It’s not surprising that Obama grew up a rambunctious kid with a stubborn streak and an “I’ll show you” attitude. After all, it takes a special kind of moxie to survive being the first African-American FLOTUS—and not only survive, but thrive. For eight years, we witnessed the adversity the first family had to face, and now we get to read what it was really like growing up in a working-class family on Chicago’s South Side and ending up at the world’s most famous address. As the author amply shows, her can-do attitude was daunted at times by racism, leaving her wondering if she was good enough. Nevertheless, she persisted, graduating from Chicago’s first magnet high school, Princeton, and Harvard Law School, and pursuing careers in law and the nonprofit world.
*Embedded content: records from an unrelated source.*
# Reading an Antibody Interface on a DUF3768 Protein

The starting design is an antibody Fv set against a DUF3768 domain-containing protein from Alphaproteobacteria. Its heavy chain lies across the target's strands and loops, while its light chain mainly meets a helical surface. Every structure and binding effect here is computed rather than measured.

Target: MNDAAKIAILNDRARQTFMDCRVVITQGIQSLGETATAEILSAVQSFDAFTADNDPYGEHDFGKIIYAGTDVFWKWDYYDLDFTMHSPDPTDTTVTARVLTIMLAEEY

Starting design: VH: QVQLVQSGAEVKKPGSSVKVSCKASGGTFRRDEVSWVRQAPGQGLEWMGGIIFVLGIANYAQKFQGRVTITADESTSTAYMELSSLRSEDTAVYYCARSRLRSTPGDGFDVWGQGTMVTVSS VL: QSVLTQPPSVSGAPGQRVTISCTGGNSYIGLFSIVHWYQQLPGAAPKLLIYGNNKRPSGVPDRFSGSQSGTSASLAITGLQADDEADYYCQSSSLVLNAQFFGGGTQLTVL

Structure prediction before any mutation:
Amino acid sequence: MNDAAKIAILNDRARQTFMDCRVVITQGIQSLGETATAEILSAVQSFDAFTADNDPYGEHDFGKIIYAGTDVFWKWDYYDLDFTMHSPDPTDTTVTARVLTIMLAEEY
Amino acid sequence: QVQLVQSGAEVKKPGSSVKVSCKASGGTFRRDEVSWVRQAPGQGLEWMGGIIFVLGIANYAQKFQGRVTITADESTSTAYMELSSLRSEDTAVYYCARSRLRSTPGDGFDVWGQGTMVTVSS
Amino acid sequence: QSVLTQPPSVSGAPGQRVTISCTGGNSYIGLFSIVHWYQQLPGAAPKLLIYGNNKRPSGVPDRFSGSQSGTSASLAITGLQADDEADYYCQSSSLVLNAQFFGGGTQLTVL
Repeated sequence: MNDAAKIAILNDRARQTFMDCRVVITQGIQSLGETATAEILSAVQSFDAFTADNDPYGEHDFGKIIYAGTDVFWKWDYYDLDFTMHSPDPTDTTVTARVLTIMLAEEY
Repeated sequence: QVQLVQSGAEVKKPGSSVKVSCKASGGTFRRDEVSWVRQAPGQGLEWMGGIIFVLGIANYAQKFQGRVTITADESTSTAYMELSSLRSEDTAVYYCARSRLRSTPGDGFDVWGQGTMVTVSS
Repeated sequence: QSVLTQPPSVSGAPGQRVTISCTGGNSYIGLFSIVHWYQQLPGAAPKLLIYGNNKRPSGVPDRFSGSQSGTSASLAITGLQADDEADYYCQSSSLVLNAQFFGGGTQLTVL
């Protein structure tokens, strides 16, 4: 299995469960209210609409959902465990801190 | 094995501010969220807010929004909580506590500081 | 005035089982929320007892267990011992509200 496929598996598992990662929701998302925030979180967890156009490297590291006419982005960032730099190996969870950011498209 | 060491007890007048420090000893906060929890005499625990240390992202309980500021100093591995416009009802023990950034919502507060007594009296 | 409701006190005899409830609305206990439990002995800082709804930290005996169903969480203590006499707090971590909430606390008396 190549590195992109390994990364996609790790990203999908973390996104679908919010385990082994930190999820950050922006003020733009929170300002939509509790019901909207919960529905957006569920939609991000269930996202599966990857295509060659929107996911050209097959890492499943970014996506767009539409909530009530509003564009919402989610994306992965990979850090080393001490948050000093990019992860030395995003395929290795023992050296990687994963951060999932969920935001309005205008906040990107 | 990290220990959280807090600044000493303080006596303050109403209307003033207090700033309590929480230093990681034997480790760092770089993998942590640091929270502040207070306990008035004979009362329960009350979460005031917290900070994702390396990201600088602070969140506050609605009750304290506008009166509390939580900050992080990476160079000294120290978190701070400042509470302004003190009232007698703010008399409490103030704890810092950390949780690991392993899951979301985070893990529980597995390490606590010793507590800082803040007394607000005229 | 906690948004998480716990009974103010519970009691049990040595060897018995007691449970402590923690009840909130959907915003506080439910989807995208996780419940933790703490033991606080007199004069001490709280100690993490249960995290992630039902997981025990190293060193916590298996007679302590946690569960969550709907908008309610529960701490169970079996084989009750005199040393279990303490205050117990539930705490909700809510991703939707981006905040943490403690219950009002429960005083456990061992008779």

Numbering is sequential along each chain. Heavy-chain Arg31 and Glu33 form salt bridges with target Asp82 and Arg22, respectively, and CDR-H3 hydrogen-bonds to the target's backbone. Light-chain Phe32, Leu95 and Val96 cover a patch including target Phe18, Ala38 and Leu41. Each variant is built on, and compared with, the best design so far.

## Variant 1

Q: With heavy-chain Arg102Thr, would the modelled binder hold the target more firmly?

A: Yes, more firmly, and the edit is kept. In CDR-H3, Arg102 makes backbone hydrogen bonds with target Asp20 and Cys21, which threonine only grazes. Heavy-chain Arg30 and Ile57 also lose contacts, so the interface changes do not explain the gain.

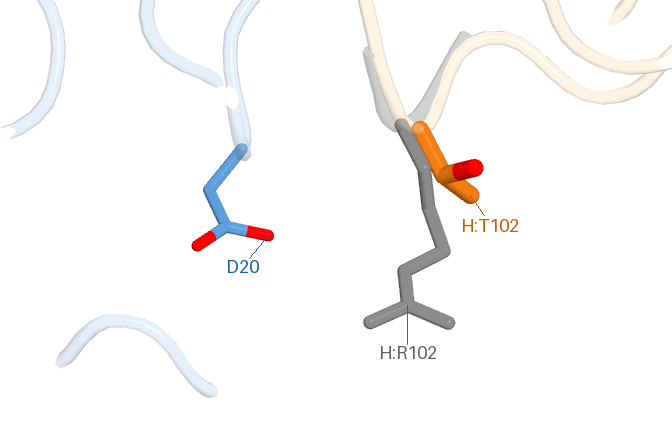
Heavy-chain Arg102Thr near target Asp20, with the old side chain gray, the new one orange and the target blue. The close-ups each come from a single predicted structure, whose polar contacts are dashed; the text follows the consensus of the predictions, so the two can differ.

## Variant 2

With her characteristic candor and dry wit, she recounts the story of her fateful meeting with her future husband. Once they were officially a couple, her feelings for him turned into a “toppling blast of lust, gratitude, fulfillment, wonder.” But for someone with a “natural resistance to chaos,” being the wife of an ambitious politician was no small feat, and becoming a mother along the way added another layer of complexity. Throw a presidential campaign into the mix, and even the most assured woman could begin to crack under the pressure. Later, adjusting to life in the White House was a formidable challenge for the self-described “control freak”—not to mention the difficulty of sparing their daughters the ugly side of politics and preserving their privacy as much as possible. Through it all, Obama remained determined to serve with grace and help others through initiatives like the White House garden and her campaign to fight childhood obesity. And even though she deems herself “not a political person,” she shares frank thoughts about the 2016 election.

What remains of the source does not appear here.